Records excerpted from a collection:
________________

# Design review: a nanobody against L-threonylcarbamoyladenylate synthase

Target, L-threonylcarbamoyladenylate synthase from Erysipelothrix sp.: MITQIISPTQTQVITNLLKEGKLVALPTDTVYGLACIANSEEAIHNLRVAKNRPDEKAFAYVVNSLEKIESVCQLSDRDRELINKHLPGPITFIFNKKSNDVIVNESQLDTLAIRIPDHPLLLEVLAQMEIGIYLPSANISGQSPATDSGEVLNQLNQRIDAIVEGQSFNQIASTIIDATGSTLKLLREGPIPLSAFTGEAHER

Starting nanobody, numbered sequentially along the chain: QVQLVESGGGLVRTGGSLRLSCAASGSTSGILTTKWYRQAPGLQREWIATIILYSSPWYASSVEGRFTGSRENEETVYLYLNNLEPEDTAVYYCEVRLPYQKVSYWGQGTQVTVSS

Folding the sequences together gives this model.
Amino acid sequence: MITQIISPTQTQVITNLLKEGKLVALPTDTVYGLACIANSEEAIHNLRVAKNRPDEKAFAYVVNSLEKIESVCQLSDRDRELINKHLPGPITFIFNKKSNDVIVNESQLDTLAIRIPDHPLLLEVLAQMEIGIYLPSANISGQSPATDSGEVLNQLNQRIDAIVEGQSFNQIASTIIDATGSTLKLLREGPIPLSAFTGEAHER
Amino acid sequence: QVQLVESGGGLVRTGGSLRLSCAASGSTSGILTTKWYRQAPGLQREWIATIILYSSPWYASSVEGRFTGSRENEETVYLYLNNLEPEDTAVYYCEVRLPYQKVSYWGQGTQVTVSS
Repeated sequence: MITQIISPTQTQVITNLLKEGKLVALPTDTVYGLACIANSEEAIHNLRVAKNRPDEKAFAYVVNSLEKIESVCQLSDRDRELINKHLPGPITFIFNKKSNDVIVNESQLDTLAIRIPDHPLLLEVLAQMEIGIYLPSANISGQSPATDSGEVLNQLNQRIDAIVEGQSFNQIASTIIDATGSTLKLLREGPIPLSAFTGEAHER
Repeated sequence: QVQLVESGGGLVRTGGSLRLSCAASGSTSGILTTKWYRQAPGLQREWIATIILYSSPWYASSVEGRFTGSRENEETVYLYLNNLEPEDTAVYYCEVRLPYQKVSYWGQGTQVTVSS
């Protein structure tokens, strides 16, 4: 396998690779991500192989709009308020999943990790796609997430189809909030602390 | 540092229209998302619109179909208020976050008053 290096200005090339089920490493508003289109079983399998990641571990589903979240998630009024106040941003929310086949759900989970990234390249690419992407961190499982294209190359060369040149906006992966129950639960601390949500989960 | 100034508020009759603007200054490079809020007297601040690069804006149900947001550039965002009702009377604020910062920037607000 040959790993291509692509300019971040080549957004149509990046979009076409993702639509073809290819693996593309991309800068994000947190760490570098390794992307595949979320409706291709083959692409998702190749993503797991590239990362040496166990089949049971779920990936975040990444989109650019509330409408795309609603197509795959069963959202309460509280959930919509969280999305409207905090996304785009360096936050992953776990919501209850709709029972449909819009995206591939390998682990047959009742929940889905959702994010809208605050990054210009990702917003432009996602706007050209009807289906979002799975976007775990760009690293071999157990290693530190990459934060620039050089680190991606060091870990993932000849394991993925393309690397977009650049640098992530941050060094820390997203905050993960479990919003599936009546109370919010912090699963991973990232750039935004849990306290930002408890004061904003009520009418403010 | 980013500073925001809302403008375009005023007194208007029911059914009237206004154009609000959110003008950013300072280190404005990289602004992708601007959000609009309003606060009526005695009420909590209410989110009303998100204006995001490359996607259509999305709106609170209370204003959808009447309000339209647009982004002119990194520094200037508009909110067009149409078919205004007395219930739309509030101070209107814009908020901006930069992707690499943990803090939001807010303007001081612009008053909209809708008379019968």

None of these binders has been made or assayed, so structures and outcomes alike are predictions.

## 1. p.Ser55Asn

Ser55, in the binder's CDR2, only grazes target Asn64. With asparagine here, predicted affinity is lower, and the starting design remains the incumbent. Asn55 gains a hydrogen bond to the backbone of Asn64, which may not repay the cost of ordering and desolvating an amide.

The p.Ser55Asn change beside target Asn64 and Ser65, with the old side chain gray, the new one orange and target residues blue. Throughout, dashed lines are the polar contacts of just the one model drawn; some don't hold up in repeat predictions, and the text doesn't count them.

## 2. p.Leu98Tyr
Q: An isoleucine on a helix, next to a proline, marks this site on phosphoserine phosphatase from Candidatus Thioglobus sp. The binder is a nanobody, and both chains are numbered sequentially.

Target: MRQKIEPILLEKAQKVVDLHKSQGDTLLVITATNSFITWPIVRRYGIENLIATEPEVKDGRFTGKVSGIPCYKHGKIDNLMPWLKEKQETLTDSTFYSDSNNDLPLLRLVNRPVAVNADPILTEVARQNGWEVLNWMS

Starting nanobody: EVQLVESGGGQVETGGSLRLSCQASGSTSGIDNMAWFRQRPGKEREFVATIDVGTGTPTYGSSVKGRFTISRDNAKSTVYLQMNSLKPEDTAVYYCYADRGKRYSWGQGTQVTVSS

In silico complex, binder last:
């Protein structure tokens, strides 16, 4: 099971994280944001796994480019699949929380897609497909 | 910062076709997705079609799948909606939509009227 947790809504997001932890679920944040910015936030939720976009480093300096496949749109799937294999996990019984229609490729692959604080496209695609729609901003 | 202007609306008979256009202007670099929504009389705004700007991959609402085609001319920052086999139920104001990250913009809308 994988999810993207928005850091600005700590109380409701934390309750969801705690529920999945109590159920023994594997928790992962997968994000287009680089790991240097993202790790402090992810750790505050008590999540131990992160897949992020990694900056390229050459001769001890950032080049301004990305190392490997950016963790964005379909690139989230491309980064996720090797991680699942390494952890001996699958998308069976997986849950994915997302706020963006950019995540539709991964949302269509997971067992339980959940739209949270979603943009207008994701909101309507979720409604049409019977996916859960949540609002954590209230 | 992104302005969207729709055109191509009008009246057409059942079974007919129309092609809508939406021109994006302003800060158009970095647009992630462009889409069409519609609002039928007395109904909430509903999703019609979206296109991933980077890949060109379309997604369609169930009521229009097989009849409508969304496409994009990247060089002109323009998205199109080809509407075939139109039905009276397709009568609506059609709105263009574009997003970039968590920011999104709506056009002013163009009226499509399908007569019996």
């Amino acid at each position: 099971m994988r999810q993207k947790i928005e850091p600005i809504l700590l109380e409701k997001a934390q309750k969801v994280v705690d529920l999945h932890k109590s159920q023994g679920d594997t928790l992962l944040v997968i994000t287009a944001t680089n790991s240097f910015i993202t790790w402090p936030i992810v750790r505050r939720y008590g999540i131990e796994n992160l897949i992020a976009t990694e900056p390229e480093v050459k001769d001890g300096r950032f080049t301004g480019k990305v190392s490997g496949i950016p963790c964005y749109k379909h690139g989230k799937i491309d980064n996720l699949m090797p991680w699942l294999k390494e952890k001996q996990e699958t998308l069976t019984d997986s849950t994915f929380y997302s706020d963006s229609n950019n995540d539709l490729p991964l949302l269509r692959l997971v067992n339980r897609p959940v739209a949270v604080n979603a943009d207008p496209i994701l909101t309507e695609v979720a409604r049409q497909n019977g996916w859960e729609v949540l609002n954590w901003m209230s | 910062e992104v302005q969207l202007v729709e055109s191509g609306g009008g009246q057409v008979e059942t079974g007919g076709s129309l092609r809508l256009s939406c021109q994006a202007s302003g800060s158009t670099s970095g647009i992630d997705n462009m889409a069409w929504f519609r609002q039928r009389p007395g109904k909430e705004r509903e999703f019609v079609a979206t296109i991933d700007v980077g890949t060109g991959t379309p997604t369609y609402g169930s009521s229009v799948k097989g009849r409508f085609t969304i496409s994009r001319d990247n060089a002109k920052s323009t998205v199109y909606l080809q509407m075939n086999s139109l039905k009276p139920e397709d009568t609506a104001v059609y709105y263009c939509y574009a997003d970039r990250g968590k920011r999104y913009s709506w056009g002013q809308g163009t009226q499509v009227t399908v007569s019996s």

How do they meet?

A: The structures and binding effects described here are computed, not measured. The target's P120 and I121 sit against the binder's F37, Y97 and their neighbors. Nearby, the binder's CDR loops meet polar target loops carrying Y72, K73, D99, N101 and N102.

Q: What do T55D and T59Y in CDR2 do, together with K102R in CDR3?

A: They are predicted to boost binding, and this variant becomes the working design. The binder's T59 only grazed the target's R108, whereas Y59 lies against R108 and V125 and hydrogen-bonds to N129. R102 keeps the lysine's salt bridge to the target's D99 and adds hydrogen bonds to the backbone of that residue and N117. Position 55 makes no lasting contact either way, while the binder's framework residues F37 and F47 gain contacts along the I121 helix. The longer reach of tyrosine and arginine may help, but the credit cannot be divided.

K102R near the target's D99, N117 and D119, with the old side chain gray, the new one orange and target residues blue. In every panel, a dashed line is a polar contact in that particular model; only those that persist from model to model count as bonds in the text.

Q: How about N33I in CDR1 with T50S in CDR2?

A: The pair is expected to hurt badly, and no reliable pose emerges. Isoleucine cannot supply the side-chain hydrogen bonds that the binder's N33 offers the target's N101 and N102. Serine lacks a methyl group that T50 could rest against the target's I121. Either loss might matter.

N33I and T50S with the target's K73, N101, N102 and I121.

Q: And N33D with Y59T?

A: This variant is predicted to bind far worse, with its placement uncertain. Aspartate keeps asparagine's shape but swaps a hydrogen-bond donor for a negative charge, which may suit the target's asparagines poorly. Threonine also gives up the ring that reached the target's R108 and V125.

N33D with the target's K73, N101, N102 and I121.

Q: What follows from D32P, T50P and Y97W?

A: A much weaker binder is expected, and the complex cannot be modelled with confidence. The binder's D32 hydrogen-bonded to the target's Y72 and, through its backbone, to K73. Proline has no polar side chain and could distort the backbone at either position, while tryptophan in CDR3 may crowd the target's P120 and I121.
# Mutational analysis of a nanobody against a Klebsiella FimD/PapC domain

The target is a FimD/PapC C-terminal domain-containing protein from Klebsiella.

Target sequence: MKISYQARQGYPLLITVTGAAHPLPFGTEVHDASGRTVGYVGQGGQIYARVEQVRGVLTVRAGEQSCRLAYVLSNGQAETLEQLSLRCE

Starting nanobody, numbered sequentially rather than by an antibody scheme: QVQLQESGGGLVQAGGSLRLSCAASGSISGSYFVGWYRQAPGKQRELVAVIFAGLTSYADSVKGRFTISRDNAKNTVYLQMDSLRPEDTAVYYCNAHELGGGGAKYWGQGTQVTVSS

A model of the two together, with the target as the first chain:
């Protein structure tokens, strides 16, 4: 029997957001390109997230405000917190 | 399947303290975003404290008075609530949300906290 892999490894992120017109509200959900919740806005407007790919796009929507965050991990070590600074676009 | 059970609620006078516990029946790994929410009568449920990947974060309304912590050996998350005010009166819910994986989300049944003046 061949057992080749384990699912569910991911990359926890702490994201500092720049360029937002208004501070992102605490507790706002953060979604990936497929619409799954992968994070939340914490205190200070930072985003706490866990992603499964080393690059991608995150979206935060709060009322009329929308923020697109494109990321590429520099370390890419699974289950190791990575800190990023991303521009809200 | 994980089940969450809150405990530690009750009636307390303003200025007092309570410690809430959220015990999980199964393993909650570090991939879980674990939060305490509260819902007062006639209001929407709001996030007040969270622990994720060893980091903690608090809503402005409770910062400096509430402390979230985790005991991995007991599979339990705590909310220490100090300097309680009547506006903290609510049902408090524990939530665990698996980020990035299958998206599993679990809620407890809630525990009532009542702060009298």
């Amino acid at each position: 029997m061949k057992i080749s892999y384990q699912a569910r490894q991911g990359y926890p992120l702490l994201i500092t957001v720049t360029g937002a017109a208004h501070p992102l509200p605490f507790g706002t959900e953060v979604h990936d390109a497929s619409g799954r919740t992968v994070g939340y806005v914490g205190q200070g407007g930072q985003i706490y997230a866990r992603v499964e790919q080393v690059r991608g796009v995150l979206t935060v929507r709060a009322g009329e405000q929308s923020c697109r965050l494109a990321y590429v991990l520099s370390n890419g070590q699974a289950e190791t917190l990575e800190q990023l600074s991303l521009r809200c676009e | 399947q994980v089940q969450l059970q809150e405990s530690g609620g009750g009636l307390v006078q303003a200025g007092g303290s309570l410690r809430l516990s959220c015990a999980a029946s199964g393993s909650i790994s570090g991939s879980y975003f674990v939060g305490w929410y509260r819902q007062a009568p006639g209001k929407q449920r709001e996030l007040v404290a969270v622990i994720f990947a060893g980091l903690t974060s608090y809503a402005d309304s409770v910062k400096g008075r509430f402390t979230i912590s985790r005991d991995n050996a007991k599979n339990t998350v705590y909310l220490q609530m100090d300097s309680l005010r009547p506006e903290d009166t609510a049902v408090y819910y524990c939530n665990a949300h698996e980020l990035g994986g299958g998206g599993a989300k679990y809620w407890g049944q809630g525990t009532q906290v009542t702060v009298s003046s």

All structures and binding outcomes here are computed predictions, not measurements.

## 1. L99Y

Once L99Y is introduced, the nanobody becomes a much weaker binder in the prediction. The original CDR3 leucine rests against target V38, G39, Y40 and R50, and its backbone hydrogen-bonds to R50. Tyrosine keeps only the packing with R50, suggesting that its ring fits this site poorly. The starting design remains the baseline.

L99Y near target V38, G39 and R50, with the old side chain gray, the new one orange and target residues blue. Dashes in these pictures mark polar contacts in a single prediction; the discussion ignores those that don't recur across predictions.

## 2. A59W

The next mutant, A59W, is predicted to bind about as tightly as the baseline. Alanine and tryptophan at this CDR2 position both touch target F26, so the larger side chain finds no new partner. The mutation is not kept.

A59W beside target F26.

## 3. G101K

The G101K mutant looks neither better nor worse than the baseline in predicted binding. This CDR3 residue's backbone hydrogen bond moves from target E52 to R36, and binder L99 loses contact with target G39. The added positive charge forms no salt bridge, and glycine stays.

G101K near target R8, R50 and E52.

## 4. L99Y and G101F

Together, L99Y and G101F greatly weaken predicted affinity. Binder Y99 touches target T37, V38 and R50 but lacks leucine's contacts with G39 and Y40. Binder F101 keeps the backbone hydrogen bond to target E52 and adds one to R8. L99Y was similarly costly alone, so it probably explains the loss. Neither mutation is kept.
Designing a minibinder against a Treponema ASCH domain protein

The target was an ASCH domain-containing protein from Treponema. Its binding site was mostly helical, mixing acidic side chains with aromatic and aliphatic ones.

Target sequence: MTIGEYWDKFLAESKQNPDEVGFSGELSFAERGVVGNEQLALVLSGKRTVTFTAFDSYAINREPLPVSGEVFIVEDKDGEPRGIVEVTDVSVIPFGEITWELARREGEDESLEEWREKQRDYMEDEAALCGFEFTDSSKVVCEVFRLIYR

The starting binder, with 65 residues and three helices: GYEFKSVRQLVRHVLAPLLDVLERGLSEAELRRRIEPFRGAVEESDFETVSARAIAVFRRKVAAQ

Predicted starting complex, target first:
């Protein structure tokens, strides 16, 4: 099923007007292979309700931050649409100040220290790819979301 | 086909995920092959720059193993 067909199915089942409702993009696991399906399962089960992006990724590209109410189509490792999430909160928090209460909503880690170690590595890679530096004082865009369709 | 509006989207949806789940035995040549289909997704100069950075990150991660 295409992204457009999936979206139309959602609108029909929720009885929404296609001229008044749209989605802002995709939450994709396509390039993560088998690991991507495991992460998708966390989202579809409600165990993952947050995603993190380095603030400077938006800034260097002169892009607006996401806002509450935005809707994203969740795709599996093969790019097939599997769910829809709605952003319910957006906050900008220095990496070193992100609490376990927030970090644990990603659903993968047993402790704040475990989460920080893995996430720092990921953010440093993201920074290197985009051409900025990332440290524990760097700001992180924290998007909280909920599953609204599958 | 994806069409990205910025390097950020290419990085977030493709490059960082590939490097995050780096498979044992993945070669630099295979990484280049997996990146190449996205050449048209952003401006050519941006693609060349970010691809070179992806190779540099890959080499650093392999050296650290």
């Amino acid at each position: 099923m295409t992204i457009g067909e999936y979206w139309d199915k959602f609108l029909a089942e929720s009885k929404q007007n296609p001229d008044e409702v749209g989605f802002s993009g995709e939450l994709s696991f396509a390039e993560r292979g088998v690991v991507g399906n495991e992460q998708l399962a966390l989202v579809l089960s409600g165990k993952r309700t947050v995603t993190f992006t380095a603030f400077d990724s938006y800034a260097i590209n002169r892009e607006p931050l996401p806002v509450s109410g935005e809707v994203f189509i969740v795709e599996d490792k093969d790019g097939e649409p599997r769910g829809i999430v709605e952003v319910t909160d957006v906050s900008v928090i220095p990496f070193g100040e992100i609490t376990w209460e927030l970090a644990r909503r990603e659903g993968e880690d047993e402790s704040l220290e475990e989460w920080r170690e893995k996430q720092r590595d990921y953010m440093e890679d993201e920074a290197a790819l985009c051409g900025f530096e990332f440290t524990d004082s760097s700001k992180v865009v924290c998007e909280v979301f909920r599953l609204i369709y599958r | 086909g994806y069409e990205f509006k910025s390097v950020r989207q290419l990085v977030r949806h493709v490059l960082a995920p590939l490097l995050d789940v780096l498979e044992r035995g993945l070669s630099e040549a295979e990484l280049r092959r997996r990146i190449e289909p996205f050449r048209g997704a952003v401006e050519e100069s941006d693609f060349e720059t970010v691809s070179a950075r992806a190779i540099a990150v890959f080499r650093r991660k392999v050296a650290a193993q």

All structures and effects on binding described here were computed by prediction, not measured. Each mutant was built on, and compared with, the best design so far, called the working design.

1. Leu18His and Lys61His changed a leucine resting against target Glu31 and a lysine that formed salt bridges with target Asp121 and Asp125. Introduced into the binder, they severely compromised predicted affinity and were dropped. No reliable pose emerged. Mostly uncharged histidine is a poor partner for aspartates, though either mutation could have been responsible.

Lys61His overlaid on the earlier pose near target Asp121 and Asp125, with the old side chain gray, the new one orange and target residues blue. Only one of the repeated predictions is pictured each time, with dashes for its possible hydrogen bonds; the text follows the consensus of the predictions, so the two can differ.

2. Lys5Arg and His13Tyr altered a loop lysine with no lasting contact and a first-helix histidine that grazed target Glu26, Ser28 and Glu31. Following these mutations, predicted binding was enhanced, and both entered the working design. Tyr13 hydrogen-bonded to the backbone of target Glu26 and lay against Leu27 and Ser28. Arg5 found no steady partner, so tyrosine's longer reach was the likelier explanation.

________________

About this task
Among the records above, extract exactly the lines from the line with "A: This variant" to the line with "The target is", both lines included, and leave out the rest.

Written reply
A: This variant is predicted to bind far worse, with its placement uncertain. Aspartate keeps asparagine's shape but swaps a hydrogen-bond donor for a negative charge, which may suit the target's asparagines poorly. Threonine also gives up the ring that reached the target's R108 and V125.

N33D with the target's K73, N101, N102 and I121.

Q: What follows from D32P, T50P and Y97W?

A: A much weaker binder is expected, and the complex cannot be modelled with confidence. The binder's D32 hydrogen-bonded to the target's Y72 and, through its backbone, to K73. Proline has no polar side chain and could distort the backbone at either position, while tryptophan in CDR3 may crowd the target's P120 and I121.
# Mutational analysis of a nanobody against a Klebsiella FimD/PapC domain

The target is a FimD/PapC C-terminal domain-containing protein from Klebsiella.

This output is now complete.